Um aspecto significativo do papel
existencial cuidador, ao acolher o partilhante, diz respeito ao padrão
autogênico em que esse se encontra, ou seja, qual a língua por onde se
expressa, sua semiose preferencial, seus deslocamentos internos, sua
circunstância pessoal.
A observação cuidadosa dessa
referência inicial costuma conceder, ao filósofo clínico, uma via de acesso aos
ingredientes subjetivos, para que ele possa elaborar os exames categoriais e
constituir a base da terapia.

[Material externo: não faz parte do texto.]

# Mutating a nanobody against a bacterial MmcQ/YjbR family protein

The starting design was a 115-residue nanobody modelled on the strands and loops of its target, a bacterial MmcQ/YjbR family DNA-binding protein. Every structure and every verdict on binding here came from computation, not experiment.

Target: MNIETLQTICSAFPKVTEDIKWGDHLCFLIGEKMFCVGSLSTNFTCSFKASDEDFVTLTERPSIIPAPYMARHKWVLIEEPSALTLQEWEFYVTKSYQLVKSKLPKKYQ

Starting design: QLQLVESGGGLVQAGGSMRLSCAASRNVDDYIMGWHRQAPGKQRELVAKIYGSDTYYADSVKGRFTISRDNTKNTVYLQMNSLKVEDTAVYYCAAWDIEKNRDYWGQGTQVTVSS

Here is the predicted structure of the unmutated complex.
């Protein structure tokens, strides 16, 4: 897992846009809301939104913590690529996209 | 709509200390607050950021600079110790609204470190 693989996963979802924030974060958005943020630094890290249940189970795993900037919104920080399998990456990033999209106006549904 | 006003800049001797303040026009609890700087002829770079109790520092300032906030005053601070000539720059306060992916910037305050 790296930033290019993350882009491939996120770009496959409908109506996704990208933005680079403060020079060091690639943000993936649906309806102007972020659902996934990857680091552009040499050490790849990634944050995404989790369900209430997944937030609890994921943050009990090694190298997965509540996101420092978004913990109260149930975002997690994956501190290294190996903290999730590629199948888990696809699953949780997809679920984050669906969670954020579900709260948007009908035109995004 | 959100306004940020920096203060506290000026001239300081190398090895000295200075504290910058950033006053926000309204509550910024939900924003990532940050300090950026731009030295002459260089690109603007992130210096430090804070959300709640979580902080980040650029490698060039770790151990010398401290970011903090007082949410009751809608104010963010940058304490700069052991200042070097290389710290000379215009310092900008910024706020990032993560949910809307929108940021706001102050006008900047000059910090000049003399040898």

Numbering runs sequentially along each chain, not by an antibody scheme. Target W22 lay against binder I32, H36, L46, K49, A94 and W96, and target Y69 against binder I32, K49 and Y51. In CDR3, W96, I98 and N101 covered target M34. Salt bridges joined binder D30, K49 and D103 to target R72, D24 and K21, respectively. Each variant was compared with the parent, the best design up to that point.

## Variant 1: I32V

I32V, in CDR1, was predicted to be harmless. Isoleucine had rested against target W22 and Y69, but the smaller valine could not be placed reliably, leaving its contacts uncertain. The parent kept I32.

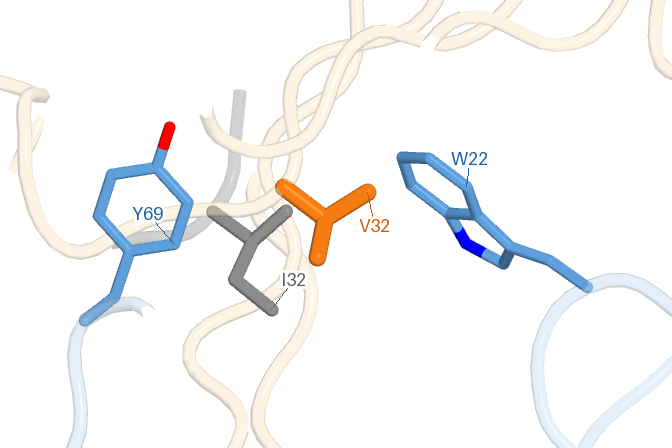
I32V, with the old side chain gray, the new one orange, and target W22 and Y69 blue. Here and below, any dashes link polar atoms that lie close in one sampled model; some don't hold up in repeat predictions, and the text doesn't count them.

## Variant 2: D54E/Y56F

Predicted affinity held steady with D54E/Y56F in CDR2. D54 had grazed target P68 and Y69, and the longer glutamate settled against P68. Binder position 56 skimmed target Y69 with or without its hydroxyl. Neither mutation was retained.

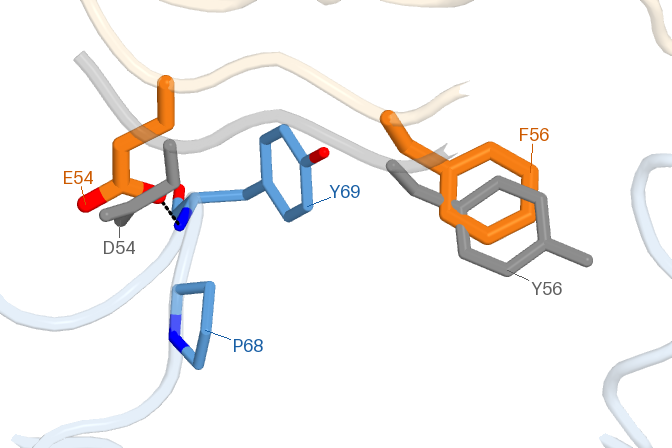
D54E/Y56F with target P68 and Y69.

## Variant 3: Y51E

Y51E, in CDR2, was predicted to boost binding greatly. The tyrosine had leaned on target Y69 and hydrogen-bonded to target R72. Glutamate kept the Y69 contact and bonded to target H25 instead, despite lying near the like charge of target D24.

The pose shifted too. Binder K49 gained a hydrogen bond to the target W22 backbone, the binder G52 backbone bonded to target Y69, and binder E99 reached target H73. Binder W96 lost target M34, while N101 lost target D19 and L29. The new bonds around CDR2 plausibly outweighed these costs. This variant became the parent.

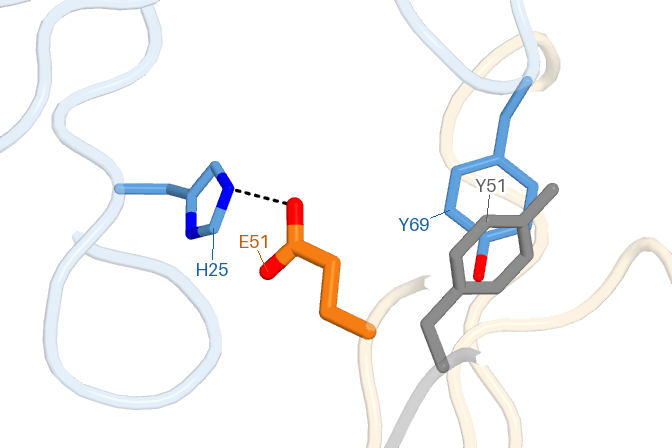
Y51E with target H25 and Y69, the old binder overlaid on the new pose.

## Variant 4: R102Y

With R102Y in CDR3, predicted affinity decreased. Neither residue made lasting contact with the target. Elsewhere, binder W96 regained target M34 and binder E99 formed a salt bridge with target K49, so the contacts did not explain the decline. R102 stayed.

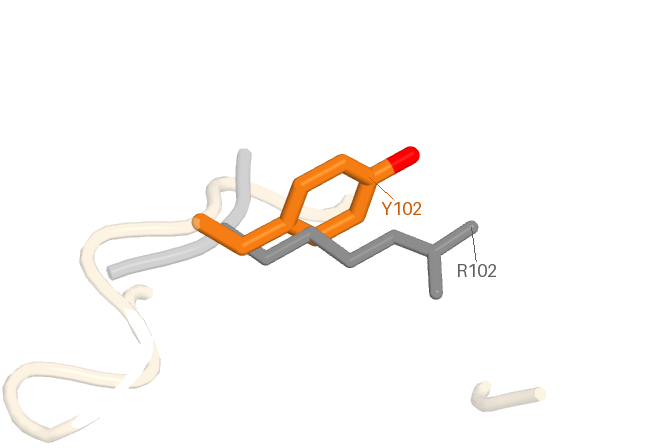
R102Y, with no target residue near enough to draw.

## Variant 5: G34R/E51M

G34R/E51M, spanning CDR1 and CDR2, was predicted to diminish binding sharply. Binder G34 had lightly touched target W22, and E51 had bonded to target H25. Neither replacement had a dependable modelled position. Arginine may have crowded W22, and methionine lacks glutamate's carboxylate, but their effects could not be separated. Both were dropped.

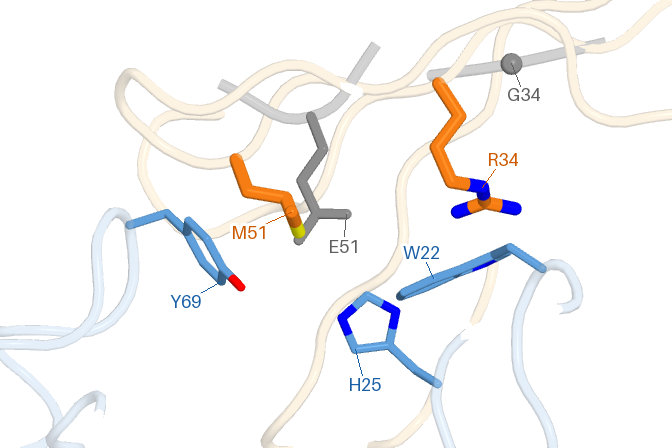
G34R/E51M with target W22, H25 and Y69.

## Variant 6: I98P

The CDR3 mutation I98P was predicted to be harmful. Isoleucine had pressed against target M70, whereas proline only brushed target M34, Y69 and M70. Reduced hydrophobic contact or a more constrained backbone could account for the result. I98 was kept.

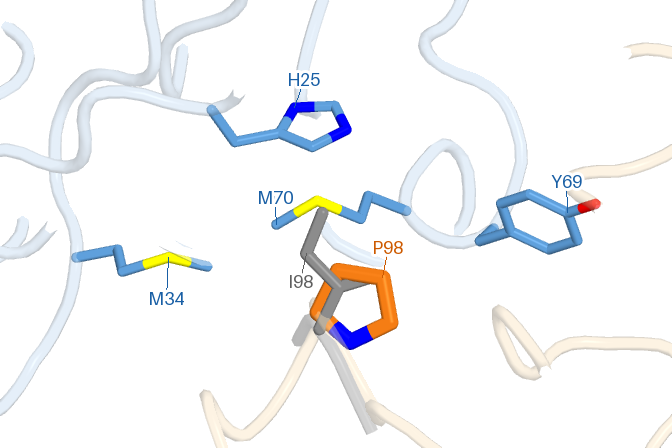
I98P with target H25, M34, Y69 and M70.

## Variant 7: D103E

Nessa prática aprendiz destacam-se os termos
agendados no intelecto, a estruturação de raciocínio, o discurso completo ou
incompleto, a semiose, a interseção; assim é possível acessar indícios preliminares
da malha intelectiva do partilhante, em busca de qualificar a compreensão das
suas narrativas.
Fernando Pessoa diz assim: “(...)
ninguém pode esperar ser compreendido antes que os outros aprendam a língua em
que fala. (...) os gênios inovadores foram sempre, quando não tratados como
doidos (Verlaine, Mallarmé), tratados como parvos (Wordsworth, Keats, Rossetti)
ou como, além de parvos, inimigos da pátria, da religião e da moralidade como
aconteceu com Antero de Quental.” (Alguma Prosa, 1990).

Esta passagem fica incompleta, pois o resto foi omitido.